ACTIVITY:
Check the records below line by line for the string "from". Give the number of lines that contain it and nothing else.

SUPPLIED RECORDS:
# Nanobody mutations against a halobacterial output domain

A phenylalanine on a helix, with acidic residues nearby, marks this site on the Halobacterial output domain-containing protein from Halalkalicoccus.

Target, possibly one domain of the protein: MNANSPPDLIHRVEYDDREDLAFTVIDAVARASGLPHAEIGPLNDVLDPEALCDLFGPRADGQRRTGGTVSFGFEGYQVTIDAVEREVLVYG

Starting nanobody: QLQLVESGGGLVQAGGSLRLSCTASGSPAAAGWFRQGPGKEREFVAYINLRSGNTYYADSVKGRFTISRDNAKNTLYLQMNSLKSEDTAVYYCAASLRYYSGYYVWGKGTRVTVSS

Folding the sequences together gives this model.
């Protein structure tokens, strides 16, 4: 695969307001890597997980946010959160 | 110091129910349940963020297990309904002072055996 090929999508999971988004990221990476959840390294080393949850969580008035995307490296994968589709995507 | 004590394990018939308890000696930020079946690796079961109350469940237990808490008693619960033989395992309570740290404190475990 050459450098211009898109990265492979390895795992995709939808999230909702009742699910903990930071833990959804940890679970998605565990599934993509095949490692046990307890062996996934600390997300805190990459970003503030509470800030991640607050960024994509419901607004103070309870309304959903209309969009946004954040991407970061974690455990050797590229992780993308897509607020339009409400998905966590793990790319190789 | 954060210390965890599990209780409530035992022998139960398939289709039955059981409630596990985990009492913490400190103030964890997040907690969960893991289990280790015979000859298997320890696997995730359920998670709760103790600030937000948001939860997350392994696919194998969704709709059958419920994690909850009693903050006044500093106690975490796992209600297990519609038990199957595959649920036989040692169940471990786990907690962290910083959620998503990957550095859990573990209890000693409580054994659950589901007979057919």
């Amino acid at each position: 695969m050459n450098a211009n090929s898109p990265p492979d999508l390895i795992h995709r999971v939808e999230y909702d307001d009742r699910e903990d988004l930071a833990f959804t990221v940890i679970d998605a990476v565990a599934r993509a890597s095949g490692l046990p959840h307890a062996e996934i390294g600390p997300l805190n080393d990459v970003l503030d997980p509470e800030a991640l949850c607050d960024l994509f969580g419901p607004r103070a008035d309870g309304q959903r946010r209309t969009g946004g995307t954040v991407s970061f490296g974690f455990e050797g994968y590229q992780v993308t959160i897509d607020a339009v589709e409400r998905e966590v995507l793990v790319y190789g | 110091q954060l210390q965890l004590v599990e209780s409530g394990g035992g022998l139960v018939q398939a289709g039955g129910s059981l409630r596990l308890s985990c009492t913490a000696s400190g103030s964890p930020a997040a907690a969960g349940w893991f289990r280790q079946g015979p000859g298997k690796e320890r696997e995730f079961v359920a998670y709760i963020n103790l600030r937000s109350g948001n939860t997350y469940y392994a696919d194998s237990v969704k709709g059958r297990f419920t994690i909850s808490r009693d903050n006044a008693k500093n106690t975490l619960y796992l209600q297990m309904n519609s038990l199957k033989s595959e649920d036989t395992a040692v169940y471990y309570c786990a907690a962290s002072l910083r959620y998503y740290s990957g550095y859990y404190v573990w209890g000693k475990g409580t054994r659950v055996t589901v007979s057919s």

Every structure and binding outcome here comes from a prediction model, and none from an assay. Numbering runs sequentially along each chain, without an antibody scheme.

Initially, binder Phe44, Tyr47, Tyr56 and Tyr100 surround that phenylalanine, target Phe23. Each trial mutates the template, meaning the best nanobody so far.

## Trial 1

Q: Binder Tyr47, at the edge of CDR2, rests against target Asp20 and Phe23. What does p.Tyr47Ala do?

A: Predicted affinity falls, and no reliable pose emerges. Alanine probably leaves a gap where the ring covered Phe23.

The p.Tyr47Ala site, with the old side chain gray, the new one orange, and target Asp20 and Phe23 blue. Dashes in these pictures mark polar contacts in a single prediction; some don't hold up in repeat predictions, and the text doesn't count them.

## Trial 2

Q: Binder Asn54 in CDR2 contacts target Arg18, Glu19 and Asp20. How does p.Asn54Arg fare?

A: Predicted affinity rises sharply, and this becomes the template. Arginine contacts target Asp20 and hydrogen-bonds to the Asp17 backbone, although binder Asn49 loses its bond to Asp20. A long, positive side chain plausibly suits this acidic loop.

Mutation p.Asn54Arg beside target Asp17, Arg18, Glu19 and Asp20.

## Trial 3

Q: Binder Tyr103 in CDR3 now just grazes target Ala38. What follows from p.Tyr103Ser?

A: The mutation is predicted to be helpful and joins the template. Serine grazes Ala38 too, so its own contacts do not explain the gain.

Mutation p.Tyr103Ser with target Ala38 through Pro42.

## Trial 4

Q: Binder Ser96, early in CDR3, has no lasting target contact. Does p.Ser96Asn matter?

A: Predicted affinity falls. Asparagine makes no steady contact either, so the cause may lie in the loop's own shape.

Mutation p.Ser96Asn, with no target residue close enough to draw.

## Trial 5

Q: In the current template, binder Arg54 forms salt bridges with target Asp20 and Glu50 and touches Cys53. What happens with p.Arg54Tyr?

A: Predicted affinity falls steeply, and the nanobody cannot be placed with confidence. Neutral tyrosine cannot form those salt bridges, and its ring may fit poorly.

SOLVED PROBLEM:
3